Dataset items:

□ □ □ □ □

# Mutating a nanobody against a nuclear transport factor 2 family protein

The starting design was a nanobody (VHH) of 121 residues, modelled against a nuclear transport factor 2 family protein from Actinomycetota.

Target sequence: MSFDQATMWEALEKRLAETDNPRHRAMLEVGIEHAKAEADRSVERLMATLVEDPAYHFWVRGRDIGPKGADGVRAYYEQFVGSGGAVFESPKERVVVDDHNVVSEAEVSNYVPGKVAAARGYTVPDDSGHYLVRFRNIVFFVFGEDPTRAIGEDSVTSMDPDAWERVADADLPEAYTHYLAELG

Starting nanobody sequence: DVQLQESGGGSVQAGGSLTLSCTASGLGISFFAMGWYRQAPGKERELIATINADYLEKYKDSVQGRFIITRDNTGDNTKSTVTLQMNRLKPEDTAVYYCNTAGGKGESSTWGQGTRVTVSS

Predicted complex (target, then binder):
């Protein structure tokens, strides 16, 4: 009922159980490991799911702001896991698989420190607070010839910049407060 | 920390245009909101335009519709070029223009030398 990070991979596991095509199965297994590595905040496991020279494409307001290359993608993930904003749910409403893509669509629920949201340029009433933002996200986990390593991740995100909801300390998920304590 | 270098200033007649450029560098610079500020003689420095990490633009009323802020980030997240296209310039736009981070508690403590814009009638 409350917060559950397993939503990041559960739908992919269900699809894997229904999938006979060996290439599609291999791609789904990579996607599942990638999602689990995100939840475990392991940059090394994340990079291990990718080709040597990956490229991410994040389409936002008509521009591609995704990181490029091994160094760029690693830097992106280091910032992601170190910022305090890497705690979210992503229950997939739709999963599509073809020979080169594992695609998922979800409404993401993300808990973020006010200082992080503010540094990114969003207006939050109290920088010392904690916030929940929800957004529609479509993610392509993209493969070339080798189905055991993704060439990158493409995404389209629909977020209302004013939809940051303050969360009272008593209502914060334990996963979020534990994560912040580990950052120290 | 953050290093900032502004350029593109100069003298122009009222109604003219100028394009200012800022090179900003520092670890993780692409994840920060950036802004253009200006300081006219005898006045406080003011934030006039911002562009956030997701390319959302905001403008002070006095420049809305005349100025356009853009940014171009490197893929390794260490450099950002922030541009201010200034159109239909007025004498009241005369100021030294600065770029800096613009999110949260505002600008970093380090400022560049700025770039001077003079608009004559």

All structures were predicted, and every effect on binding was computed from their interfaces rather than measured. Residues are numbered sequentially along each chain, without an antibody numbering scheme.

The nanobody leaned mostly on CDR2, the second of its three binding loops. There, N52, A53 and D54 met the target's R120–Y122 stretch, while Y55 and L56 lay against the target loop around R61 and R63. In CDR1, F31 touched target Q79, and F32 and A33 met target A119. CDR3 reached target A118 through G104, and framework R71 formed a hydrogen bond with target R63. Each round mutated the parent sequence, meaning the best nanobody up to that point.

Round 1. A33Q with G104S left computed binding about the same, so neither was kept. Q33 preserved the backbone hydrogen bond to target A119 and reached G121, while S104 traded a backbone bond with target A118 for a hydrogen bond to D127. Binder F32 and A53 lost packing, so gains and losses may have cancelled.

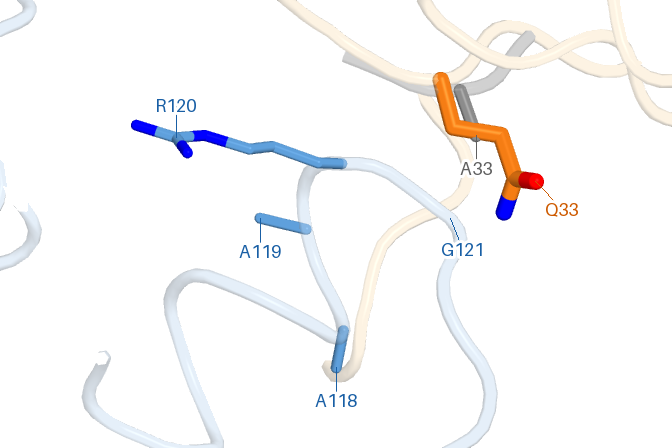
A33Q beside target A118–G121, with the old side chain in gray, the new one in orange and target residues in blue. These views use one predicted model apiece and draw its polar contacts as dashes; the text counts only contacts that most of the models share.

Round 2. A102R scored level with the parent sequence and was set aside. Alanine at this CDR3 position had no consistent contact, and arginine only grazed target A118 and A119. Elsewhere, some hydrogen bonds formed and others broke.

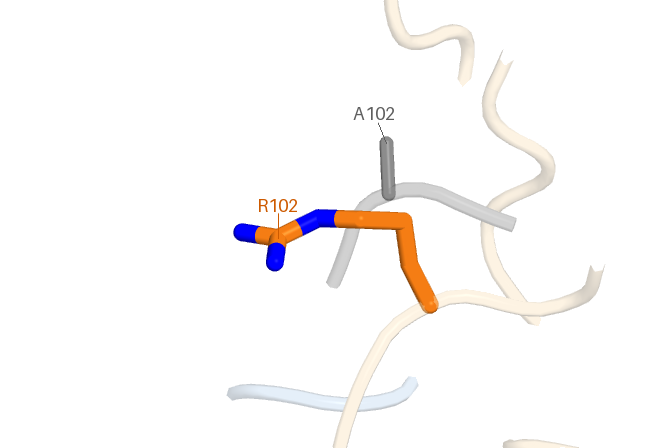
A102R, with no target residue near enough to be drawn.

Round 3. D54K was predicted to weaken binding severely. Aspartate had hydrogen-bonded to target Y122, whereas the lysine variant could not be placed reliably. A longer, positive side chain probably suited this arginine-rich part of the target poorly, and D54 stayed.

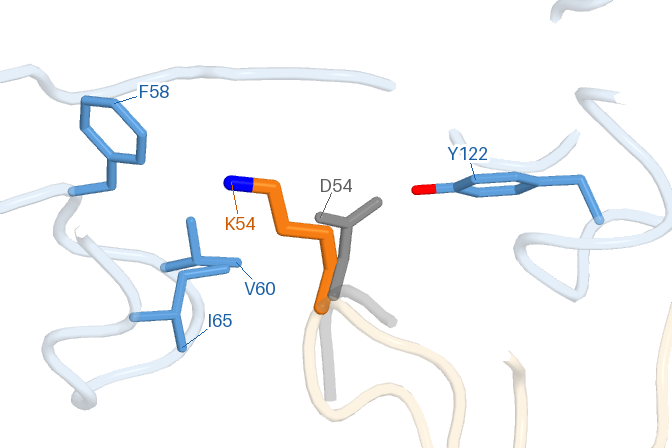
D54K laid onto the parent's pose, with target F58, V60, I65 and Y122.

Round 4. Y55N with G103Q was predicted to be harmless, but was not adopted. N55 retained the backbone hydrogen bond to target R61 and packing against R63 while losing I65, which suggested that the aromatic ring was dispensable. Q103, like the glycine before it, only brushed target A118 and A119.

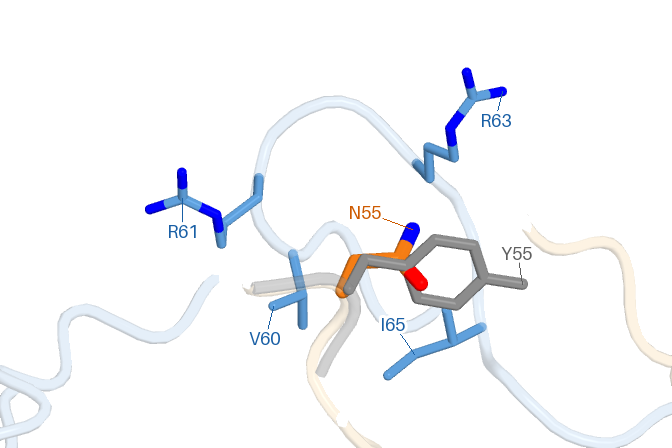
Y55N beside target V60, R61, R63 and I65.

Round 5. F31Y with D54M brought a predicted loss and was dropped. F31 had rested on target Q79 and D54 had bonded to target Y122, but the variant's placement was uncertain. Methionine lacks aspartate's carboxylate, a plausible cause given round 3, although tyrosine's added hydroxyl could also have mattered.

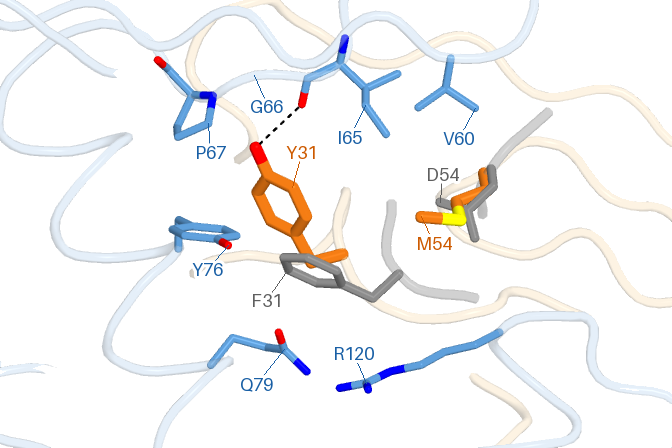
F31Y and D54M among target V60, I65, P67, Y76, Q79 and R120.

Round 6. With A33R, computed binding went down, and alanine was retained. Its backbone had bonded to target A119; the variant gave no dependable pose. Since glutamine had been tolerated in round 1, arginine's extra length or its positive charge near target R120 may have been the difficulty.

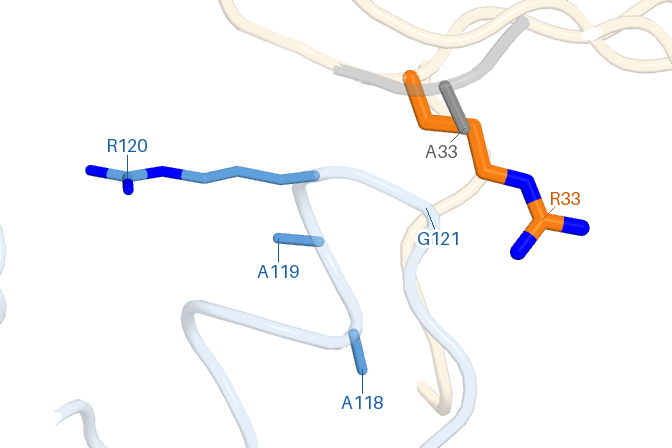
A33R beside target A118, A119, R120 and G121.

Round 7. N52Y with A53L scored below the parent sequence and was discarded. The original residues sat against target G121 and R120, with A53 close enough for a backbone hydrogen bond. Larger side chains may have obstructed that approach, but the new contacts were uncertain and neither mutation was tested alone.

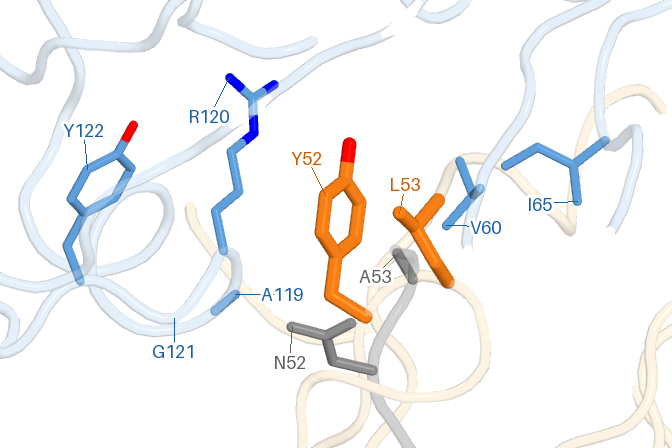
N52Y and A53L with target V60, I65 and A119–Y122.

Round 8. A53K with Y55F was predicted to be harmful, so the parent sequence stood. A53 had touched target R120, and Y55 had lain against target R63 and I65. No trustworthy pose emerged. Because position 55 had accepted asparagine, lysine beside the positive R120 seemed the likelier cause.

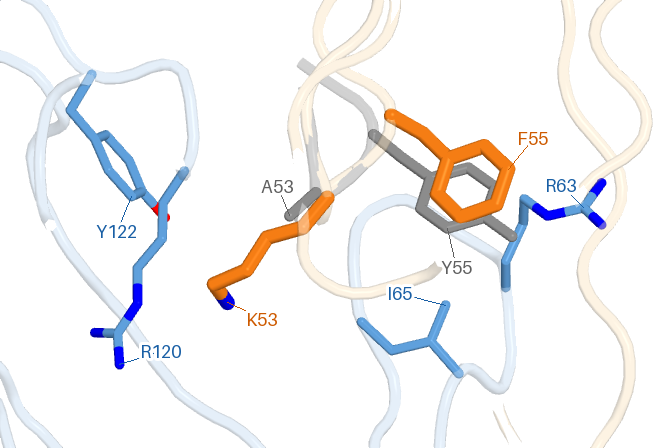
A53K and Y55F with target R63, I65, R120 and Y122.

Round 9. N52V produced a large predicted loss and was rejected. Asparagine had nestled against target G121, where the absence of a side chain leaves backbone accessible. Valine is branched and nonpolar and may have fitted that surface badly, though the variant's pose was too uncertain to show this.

□ □ □ □ □

WORK REQUIRED: Word for word, please print every line from the beginning of the records to the line bearing "Predicted complex (target, then", counting both ends and stopping there.

WRITTEN ANSWER:
# Mutating a nanobody against a nuclear transport factor 2 family protein

The starting design was a nanobody (VHH) of 121 residues, modelled against a nuclear transport factor 2 family protein from Actinomycetota.

Target sequence: MSFDQATMWEALEKRLAETDNPRHRAMLEVGIEHAKAEADRSVERLMATLVEDPAYHFWVRGRDIGPKGADGVRAYYEQFVGSGGAVFESPKERVVVDDHNVVSEAEVSNYVPGKVAAARGYTVPDDSGHYLVRFRNIVFFVFGEDPTRAIGEDSVTSMDPDAWERVADADLPEAYTHYLAELG

Starting nanobody sequence: DVQLQESGGGSVQAGGSLTLSCTASGLGISFFAMGWYRQAPGKERELIATINADYLEKYKDSVQGRFIITRDNTGDNTKSTVTLQMNRLKPEDTAVYYCNTAGGKGESSTWGQGTRVTVSS

Predicted complex (target, then binder):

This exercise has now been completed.